A rule of thumb, by its mere existence, presupposes the existence of mathematical relationships between objects. How else might proportions and limits be implemented. Furthermore, evidence suggests that trial and error was purposeful and based on underlying principles of logic. As we shall see ancient structures are more sophisticated than you might think.
Ziggurats were built in Mesopotamia on the great plain that lies between the Tigris and Euphrates rivers in what is today part of Iraq. These two great rivers carry vast amounts of silt, often depositing it along the way in times of flood. This created thick deposits of alluvial soil, which are ideal for agriculture, but much less so for constructing large, heavy buildings.
This was not the only geological issue to be overcome. With the Mesopotamian plain being covered to depth with alluvial soil, there is little building stone from which to construct monumental structures.
For this reason Ziggurats were constructed of bricks, made of locally available mud baked in the sun. Sadly, without a protective stone skin, most surviving examples are heavily eroded. That said, on account of their exposed condition, those which remain provide us with clues about how they were constructed.
It would have quickly become apparent to the Mesopotamians that soft alluvial soils would undergo significant settlement when subjected to the weight of a ziggurat and their steep sided construction would have a tendency to spread at the base.
Successive layers of construction would suggest that they paused and restarted the works on many occasions until the settlements and spreading eventually ceased. In this way the lower layers became layers of fill below a wide plinth or temenos, on which a great temple could be constructed.
This process is not unlike the modern technique of preloading soft ground with great berms of earth. The same technique has been used to improve sites adjacent to the River Clyde in Glasgow.
The Mesopotamians were not, however, satisfied with the pace of construction that this method afforded and they soon conceived another ingenious plan, which engineers today might consider modern.
After every eight or nine courses of brickwork they began to add a thin layer of sand containing matts of woven reeds and cables made of plant tissue.

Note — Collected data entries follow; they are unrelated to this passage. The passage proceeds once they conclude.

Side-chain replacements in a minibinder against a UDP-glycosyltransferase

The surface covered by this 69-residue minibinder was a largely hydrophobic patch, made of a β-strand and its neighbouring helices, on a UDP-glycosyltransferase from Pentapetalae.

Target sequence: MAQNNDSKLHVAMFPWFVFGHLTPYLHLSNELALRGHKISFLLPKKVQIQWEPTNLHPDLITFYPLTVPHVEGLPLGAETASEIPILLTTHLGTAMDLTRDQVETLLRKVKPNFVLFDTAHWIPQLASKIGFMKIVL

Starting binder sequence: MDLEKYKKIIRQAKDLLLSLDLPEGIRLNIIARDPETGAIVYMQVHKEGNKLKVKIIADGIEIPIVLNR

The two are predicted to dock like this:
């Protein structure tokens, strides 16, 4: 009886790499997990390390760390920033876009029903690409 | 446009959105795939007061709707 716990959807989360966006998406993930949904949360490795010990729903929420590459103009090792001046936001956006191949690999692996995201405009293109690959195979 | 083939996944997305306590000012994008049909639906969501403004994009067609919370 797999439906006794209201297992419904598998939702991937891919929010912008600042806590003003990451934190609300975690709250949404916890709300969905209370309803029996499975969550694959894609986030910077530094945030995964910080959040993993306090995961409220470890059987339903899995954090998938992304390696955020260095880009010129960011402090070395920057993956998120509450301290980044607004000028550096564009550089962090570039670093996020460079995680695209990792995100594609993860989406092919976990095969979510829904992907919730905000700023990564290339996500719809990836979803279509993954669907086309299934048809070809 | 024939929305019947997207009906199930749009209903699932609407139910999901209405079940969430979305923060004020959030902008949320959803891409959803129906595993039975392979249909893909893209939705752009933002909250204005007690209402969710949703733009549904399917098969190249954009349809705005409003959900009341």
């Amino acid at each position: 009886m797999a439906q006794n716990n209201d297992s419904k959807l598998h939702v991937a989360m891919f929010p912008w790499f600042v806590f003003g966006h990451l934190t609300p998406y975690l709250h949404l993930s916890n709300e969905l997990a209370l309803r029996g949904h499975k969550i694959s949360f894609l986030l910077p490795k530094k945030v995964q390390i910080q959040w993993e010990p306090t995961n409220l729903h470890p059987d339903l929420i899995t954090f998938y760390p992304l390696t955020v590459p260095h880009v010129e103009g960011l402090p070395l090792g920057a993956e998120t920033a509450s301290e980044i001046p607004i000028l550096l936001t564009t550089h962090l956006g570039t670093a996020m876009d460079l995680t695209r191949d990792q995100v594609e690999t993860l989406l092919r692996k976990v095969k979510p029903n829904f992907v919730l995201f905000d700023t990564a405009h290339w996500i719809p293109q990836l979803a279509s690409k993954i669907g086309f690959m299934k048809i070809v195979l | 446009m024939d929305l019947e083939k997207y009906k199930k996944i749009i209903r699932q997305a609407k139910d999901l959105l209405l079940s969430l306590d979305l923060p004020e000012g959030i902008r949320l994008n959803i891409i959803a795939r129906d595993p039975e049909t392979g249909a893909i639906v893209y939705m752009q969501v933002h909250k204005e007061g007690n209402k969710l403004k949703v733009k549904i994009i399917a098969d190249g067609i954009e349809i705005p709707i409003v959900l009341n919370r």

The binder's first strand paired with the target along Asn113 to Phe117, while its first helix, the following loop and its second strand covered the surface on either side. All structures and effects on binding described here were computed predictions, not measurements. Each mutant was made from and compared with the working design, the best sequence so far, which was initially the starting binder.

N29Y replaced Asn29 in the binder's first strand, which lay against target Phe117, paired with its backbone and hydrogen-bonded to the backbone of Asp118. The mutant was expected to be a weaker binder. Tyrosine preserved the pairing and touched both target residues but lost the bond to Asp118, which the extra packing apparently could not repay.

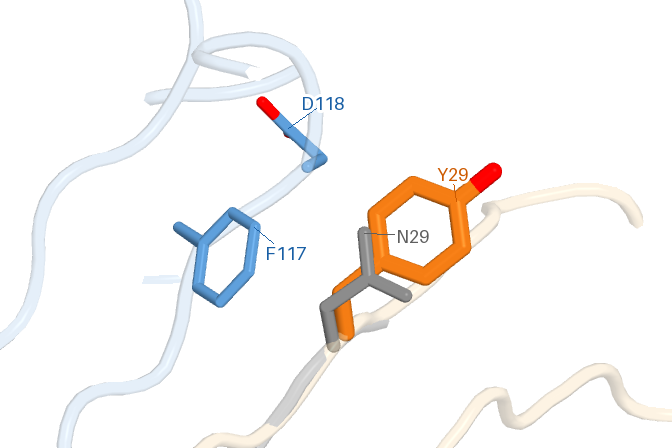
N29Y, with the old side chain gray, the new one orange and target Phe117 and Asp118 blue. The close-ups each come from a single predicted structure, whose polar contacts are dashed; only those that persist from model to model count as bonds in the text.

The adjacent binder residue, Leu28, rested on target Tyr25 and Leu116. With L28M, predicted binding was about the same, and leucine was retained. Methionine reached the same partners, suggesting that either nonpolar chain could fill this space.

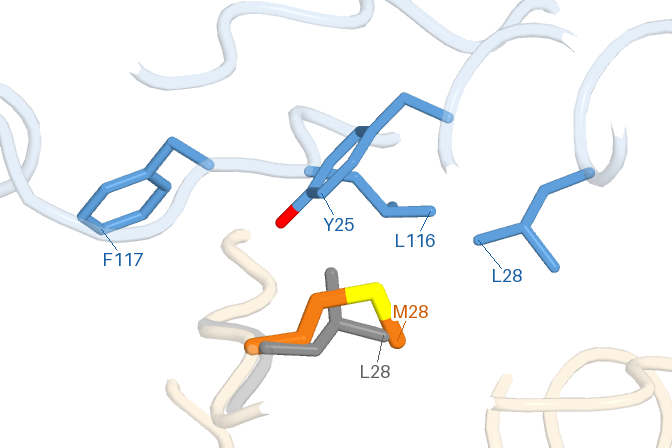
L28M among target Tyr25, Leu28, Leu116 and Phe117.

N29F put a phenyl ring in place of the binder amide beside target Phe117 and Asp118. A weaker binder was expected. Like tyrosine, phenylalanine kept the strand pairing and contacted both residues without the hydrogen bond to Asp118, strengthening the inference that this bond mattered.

Together these innovations allowed the Mesopotamians to create a primitive form of reinforced earth not unlike that which is achieved today using geosynthetic grids and textiles.
The great weight of construction generates friction between the mud bricks and the reinforcement; clamping them together so that they cannot move relative to each other. This allows the tensile capacity of the reinforcing matts and cables, which is not possessed by the brickwork itself, to be mobilised such that the steep walls of the ziggurat are prevented from spreading laterally. If this were not clever enough the layers of sand in which the reinforcement was laid had two ingenious roles. Firstly, it would have helped to bed the bricks evenly onto the reed matts helping to ensure an even distribution of load and to prevent sharp or uneven edges from causing unwanted damage. Secondly, the sand would suck moisture from the mud-bricks and provide a route for it to escape. This leads to consolidation, increased density and greater strength.
The evidence is clear; Mesopotamian ziggurat builders were not simply stacking bricks until failure was reached. These innovations demonstrate a knowledge of complex engineering principles.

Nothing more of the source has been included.